Рассказ «Критики» станет одним из звеньев в цепи шукшинской прозы и публицистики, осмеивающих иные «творческие поиски», презирающих и отрицающих в искусстве примитивизм, банальность, слащавость, придуманность и ханжество.

…И вот, казалось, что ему теперь, автору «Критиков» и «Послесловия…», лауреату двух кинофестивалей, что ему за дело до несправедливых и к тому же запоздалых, не могущих уже повредить успеху его первого фильма, ругательских отзывов в печати! А он переживает и расстраивается, как мальчишка, и никому из окружающих невдомек, что молчун и «угрю—мец» Вася Шукшин – совсем внутренне не защищенный, легко ранимый не только словом, но даже взглядом и жестом человек… В воспоминаниях Игнатия Пономарева рассказывается, в частности, как Шукшин беседует в ночном аэропорту с шоферами такси, внимательно прислушивается к их отзывам о «таком парне» и даже сам их на подобный «оценочный» разговор о фильме (и вообще о кино) незаметно наводит. Далее мемуарист делает вывод о постоянной тесной связи Шукшина с народом, говорит о том, что подобные «раскованные» беседы с «простыми людьми» давали ему темы для рассказов и т. п. Все это верно, но верно лишь приблизительно – «вообще». Нам же за такими ночными разговорами на площадях видится прежде всего не «общение с народом», не «творческая лаборатория» писателя и кинематографиста, а его отчаяние, вернее, импульсивное действие, направленное к тому, чтобы это отчаяние в себе заглушить, горькую печаль в разбереденной душе успокоить. Умом—то он понимает, что не могут все одинаково хорошо принять его фильм, а тем более понять и полюбить его героя почти так же, как он сам его любит и понимает. Но ум таких русских художников, каким был Шукшин, часто не в ладах с их сердцем, которому поистине не прикажешь. И на умозрительные утешающие резоны – на всех не угодишь! – душа художника отвечает одним: глубокой внутренней скорбью, переходящей в отчаяние, самобичевание, в горячие диспуты с самим собой.

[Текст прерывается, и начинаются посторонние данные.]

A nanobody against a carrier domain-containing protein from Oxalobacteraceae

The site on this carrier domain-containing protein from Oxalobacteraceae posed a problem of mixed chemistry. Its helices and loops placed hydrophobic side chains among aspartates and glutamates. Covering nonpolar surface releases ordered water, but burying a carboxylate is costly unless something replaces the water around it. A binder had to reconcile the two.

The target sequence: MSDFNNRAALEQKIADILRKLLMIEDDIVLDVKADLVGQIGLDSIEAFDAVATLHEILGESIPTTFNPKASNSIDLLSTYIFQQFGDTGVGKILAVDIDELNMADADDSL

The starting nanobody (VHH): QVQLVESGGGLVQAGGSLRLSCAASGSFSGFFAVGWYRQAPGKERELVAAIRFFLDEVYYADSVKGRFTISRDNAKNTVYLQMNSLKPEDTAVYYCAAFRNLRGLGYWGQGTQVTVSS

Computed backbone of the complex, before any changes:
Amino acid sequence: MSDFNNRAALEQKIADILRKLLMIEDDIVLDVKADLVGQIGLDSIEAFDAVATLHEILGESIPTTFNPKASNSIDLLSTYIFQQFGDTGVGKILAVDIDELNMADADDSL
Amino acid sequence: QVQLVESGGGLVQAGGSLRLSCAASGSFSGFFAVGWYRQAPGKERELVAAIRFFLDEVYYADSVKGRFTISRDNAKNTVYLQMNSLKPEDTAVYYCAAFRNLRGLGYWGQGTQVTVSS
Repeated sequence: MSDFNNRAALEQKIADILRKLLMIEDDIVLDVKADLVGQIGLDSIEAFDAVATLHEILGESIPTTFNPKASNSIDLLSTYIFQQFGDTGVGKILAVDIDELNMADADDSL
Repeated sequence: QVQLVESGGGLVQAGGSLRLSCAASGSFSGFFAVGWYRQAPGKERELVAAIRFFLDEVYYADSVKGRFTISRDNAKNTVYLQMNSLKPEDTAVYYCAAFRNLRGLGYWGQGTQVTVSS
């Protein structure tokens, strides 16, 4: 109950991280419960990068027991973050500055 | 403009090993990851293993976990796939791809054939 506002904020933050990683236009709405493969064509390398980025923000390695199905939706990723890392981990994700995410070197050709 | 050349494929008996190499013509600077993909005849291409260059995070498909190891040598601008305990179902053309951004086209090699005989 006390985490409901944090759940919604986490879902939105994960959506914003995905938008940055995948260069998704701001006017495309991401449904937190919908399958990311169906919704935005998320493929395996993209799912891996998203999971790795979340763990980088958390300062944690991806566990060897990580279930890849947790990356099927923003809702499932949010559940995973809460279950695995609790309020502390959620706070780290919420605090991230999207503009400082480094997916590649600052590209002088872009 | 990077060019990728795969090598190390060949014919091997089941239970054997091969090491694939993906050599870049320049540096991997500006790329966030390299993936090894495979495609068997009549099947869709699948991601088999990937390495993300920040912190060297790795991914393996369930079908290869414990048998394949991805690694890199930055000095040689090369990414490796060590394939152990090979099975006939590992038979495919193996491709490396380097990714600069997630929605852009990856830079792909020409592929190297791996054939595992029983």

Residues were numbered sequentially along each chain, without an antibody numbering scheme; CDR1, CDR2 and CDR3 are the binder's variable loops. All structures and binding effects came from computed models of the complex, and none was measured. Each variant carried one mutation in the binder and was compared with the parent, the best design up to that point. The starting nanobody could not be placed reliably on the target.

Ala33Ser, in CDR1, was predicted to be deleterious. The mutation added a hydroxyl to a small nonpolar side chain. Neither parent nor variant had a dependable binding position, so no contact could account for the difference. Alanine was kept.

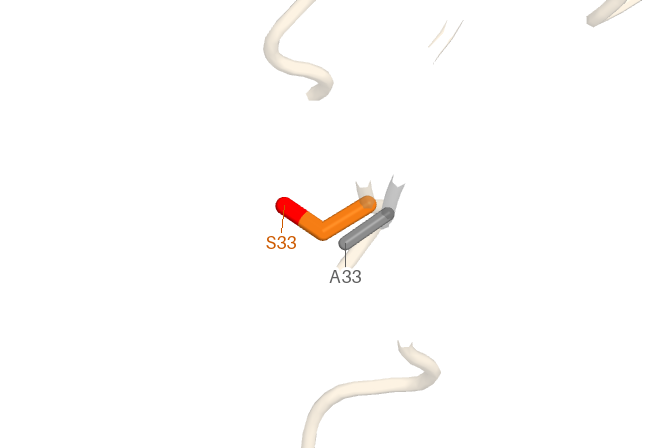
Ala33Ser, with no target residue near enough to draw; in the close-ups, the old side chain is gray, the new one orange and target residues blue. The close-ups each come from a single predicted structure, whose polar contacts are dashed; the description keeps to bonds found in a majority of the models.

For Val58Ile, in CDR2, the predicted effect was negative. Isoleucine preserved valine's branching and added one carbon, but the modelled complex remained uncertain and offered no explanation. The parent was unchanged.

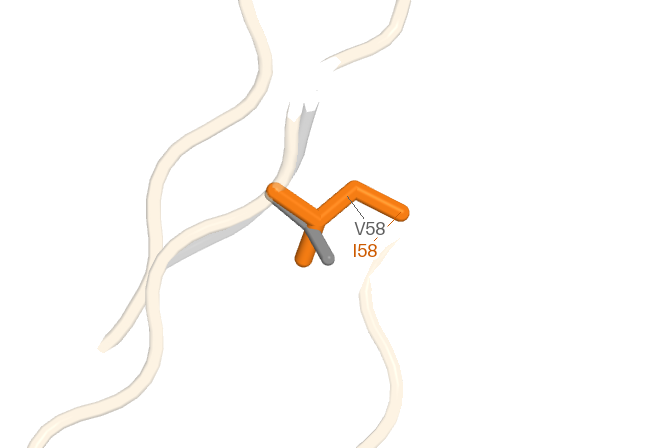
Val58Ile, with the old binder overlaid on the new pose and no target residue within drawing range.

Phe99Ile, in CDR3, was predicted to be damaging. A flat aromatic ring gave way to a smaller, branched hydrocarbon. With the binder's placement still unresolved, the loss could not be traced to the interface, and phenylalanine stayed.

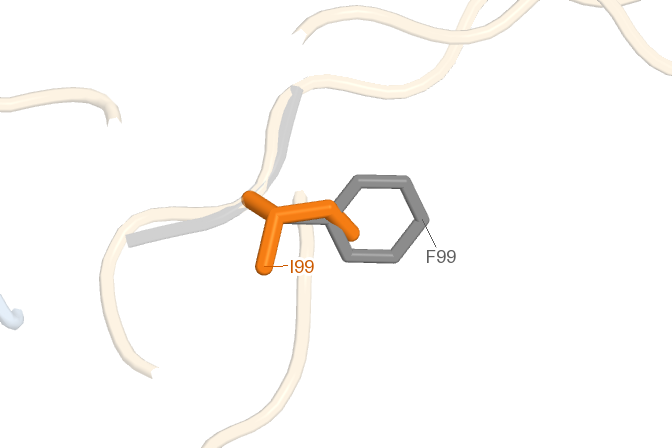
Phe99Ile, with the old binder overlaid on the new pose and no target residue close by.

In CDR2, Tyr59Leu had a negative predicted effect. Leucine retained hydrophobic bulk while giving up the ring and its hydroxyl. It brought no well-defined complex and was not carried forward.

(Не хочу, не имею права допустить, чтобы сказанное выше было воспринято кем—либо как критическая «лирика» или «метафора». Это – правда. Это – характернейшая черта максималистского художнического таланта Шукшина. Это видно, чувствуется и не столько в мемуарах о нем, сколько в его интервью и публицистике. Вот, скажем, идет деловая беседа Шукшина с киноведом Л. Ягунковой «От прозы к фильму» (Искусство кино, 1971, № 8). Василий Макарович совершенно справедливо, здраво и спокойно начинает объяснять причину непонимания и прохладного приема фильма «Странные люди» широкой аудиторией: «Опыт зрительских встреч с фильмом новеллистического построения равен нулю. Мое предупреждение в титрах, что это „три рассказа“, не сработало. Его пропустили, скользнули глазом – и забыли…» Но чем дальше движется беседа, тем беспокойнее она становится. Здравые размышления и справедливые сетования на эстетическую неподготовленность зрителя все больше и больше уступают место почти неприкрытой душевной боли и самобичеванию, и – вот он, несмотря ни на что, отметающий голос разума, сердечный надрыв художника – великий счет его к самому себе: «Да будь ты трижды современный и даже забегай с „вопросами“ вперед – все равно ты должен быть интересен и понятен. Вывернись наизнанку, завяжись узлом, но не кричи в пустом зале… Если же кто сказал слова добрые и правдивые и его не услышали – значит, он не сказал их».)